I think you are misunderstanding what Ruthiegal was trying to say. Nursing school is supposed to teach you how to prioritize patient care that is standard, however, many are not doing the job. That is part of graduating a safe, prudent nurse.
I've noticed that nursing is shifting to care team manager in a lot of ways too...
DogWmn bring up very good points. I was taught by nurses who started off as hospital diploma grads that later earned their degrees. They were the best instructors I've ever had.
calljs15, ADN
38 Posts
Yea I am a second semester nursing student now working on my ADN and this will come as no surprise, but the clinical experience is the most important, most influential part of my learning.
You know all week we learn about disease processes and the only time I really grasp them is when I see them come up in clinical.

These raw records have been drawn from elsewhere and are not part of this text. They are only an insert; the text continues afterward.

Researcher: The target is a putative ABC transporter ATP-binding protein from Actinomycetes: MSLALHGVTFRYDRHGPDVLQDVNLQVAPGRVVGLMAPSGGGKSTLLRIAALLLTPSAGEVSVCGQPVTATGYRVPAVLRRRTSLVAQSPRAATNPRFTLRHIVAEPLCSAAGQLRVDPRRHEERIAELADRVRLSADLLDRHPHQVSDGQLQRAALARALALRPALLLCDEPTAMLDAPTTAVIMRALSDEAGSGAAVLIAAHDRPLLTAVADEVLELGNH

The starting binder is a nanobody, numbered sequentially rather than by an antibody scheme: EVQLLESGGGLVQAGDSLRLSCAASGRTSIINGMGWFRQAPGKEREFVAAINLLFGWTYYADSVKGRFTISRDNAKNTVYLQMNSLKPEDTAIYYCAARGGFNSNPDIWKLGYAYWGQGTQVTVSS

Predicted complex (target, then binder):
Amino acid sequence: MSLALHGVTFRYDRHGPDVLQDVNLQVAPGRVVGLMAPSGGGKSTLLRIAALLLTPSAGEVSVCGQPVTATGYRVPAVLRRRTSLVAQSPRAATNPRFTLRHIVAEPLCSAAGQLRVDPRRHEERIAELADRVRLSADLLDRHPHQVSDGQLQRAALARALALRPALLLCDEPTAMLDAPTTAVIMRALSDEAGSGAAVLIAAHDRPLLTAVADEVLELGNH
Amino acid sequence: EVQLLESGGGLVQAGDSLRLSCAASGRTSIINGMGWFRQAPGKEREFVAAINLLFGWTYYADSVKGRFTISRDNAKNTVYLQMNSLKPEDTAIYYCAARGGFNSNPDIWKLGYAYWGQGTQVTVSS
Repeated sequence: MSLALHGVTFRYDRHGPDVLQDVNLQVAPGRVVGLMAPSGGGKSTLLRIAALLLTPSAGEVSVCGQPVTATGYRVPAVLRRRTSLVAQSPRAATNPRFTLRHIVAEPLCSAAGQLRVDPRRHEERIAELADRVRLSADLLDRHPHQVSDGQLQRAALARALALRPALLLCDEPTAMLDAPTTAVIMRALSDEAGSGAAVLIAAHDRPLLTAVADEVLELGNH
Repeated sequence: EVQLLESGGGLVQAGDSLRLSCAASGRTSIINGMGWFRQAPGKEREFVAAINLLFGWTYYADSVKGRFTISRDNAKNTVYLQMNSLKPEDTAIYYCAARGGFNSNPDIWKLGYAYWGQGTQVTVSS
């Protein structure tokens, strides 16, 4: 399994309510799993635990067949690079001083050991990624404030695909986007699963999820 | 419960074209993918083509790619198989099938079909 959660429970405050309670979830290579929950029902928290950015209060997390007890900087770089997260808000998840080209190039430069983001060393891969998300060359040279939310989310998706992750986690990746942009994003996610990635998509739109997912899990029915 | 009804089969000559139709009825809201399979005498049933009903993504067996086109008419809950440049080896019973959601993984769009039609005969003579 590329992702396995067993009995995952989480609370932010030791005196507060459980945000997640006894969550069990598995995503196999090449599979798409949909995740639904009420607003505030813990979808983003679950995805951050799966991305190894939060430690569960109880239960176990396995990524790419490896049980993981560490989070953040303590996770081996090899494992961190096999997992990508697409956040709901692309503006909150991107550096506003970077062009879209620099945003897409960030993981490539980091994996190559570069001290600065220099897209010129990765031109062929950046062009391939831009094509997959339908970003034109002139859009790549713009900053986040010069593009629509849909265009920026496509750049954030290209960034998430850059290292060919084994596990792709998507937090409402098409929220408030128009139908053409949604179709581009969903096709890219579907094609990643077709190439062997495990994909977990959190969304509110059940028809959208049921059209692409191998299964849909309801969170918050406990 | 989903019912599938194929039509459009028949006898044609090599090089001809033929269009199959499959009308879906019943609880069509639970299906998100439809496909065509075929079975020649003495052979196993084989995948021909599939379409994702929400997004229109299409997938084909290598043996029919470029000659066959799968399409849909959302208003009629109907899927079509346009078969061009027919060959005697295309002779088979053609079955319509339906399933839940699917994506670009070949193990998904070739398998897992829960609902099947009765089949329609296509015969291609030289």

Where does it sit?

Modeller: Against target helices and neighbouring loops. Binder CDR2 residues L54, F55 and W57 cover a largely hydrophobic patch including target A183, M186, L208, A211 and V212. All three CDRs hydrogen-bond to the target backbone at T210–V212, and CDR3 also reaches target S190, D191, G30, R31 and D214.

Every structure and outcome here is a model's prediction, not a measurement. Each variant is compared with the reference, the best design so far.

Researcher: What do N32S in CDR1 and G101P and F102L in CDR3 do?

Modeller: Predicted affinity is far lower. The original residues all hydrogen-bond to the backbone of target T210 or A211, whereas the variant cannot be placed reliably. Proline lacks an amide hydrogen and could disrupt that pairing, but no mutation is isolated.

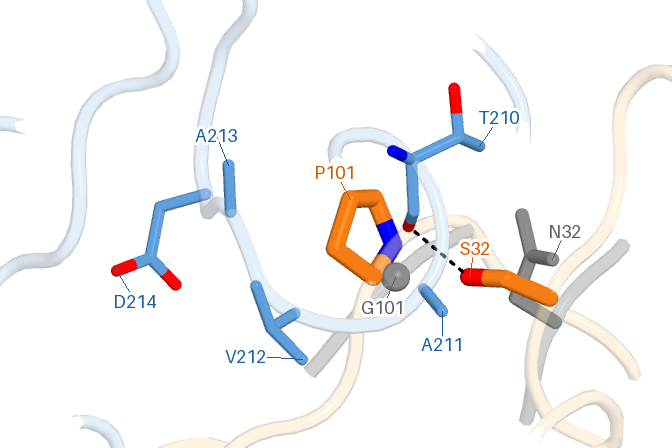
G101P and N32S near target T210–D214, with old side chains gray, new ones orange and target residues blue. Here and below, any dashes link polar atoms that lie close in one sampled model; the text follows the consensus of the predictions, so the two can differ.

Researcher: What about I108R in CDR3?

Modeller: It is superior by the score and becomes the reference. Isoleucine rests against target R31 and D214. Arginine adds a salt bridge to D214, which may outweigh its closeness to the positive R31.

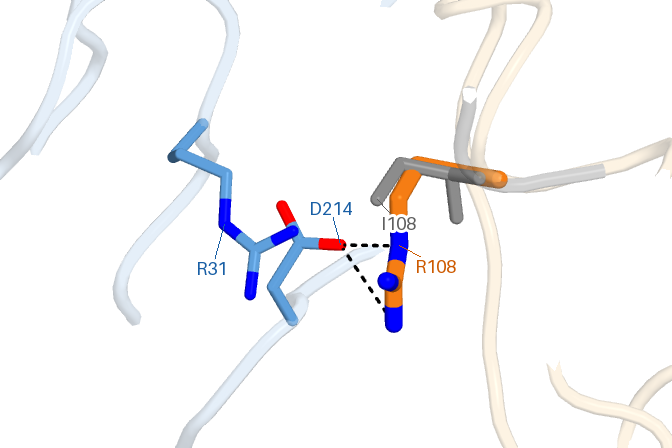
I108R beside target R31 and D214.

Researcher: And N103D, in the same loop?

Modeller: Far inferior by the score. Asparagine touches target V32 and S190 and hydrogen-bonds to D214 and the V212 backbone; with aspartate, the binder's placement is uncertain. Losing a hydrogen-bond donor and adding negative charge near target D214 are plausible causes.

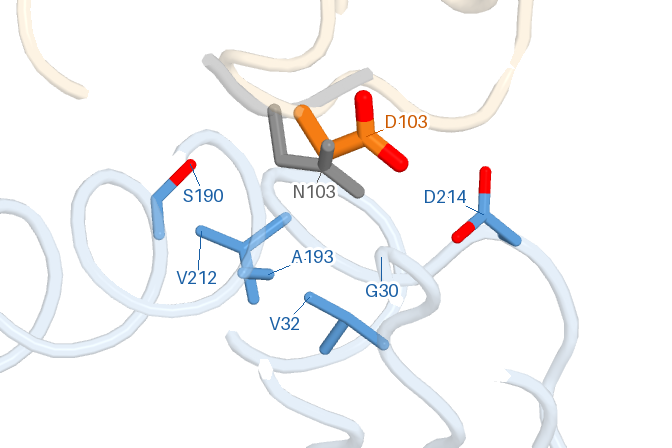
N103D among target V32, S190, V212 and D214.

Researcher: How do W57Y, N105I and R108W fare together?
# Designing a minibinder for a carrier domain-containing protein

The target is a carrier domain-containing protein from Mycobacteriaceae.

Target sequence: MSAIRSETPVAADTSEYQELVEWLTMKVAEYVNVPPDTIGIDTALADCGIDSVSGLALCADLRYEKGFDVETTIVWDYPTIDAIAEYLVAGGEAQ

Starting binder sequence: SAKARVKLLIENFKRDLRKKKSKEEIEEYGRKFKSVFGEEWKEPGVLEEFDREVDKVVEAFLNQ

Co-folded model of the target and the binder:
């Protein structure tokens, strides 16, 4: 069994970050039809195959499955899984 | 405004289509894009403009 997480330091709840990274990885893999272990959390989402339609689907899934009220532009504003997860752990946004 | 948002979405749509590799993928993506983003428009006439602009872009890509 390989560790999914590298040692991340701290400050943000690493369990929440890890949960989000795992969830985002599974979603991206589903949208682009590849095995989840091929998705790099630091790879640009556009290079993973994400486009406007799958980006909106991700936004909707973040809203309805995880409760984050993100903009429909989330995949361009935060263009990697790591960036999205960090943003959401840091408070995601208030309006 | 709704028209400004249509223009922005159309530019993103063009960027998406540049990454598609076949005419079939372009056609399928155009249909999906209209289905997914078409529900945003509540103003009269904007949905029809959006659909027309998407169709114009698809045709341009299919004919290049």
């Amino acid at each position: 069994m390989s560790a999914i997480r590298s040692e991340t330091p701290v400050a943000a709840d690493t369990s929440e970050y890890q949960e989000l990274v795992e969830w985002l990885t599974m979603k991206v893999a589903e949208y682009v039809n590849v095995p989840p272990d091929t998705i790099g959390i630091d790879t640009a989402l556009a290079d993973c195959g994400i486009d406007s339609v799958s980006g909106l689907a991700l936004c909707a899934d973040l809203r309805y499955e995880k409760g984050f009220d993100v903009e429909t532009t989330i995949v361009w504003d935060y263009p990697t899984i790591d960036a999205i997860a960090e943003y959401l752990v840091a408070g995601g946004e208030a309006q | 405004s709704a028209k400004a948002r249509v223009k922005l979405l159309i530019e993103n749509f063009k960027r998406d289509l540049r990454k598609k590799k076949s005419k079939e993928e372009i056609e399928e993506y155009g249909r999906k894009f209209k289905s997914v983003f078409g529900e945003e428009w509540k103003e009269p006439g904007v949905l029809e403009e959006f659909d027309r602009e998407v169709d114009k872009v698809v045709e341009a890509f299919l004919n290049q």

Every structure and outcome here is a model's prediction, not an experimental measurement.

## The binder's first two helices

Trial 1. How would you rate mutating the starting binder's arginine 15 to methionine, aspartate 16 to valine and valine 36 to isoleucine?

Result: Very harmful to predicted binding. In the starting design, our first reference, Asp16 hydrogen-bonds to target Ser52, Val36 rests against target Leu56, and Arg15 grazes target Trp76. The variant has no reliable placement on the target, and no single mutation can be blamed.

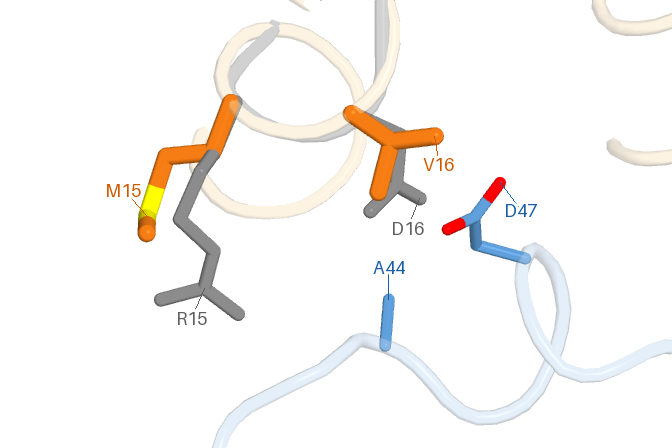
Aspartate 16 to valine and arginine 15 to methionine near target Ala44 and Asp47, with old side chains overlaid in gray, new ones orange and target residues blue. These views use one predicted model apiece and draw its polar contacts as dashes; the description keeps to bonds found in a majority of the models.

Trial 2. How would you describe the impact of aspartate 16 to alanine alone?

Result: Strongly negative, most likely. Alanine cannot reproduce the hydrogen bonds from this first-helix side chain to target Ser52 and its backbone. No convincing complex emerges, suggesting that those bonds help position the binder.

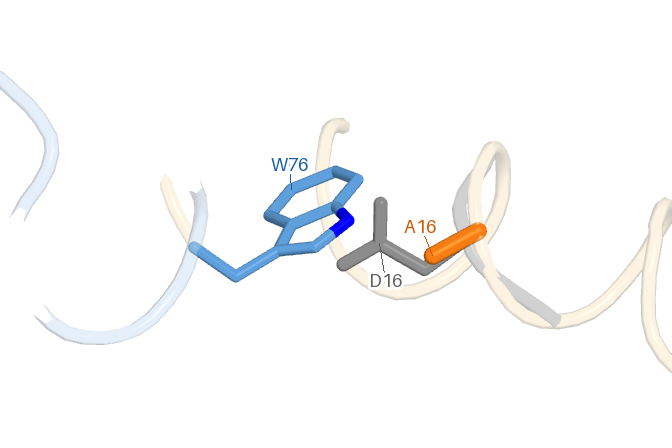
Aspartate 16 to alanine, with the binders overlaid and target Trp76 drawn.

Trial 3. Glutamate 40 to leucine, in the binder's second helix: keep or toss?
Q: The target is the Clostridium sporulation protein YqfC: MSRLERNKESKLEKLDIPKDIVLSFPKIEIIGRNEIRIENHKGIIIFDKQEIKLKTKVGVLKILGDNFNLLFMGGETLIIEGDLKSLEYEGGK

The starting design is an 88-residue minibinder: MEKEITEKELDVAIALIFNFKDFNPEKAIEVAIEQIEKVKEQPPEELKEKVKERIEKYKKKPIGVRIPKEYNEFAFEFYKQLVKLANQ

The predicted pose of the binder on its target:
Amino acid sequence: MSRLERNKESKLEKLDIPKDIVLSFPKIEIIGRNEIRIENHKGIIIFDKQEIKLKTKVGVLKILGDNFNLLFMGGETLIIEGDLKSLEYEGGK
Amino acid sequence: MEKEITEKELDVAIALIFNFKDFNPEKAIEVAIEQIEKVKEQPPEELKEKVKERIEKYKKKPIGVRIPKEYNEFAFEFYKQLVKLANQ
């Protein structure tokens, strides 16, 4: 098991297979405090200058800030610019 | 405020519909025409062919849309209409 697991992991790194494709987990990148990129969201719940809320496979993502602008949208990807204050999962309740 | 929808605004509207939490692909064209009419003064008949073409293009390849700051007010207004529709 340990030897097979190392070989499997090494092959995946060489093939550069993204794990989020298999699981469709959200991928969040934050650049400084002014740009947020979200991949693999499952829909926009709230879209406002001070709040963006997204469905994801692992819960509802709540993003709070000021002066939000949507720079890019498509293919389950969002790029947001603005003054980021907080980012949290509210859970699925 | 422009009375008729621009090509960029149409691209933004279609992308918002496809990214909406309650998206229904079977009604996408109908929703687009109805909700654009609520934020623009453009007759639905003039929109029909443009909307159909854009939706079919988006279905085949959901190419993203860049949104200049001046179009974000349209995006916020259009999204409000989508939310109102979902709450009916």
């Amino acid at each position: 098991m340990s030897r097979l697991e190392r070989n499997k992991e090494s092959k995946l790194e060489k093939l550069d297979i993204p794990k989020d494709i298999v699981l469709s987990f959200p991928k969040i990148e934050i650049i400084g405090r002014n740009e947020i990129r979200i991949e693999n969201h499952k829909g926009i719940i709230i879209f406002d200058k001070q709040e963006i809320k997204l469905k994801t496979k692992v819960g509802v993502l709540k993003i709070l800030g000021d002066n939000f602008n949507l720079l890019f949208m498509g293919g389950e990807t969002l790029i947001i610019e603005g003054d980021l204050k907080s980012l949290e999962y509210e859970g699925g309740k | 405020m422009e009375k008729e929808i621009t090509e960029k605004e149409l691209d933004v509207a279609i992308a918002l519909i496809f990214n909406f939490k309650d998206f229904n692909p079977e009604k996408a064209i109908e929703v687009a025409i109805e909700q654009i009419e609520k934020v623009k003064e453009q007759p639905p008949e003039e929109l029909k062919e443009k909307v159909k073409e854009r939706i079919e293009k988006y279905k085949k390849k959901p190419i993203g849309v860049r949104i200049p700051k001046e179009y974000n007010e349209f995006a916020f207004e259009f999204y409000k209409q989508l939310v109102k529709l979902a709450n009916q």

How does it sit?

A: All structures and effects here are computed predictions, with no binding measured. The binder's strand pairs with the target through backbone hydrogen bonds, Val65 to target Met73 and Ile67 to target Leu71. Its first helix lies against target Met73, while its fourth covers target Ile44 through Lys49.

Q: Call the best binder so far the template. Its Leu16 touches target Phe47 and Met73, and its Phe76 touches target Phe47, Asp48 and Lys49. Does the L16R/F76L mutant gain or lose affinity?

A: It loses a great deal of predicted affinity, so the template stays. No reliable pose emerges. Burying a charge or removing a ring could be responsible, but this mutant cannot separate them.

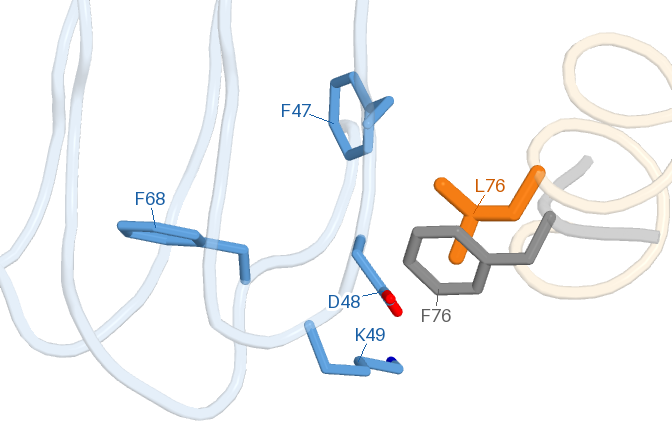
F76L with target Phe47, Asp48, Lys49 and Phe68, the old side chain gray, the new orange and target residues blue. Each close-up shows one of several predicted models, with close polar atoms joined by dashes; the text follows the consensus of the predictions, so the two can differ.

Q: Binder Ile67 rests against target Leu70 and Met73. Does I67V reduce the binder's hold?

I really wish that instead of reading 6 hrs a week about respiratory alterations that we could spend 3 hrs a day briefly going over them and practicing at school the interventions and expectations of us.
For example, my first learning moment where I "put it together" as a first semester student was in the nursing home when I got my patient info, I had a lady with anemia. It wasn't until the next day where I cared for my patient, I understood anemia. Reading about it was all good in understanding, but to be at the nursing home, providing care for this disease really did it for me.
I'm going to get my BSN right away, but I don't see much point in my having to take statistics and other fluff classes that truly don't affect how I'm going to provide care to my patients.
Bottom line, I would support much more hands on skills in the school setting, and less fluff that ultimately doesn't matter, just costs me more money.
RNperdiem, RN
4,592 Posts
Nursing has an identity crisis. Are we a trade or a profession?
The old diploma programs taught nursing as a skilled trade.
When my aunts went to nursing school in the 60's. Nursing was taught using the hands on method similar to an appprentice. On the first day, students were in the hospital doing the minor chores and working their way to more responsible tasks.
Nursing as a profession is going to include what some people consider fluff. There is no way around it.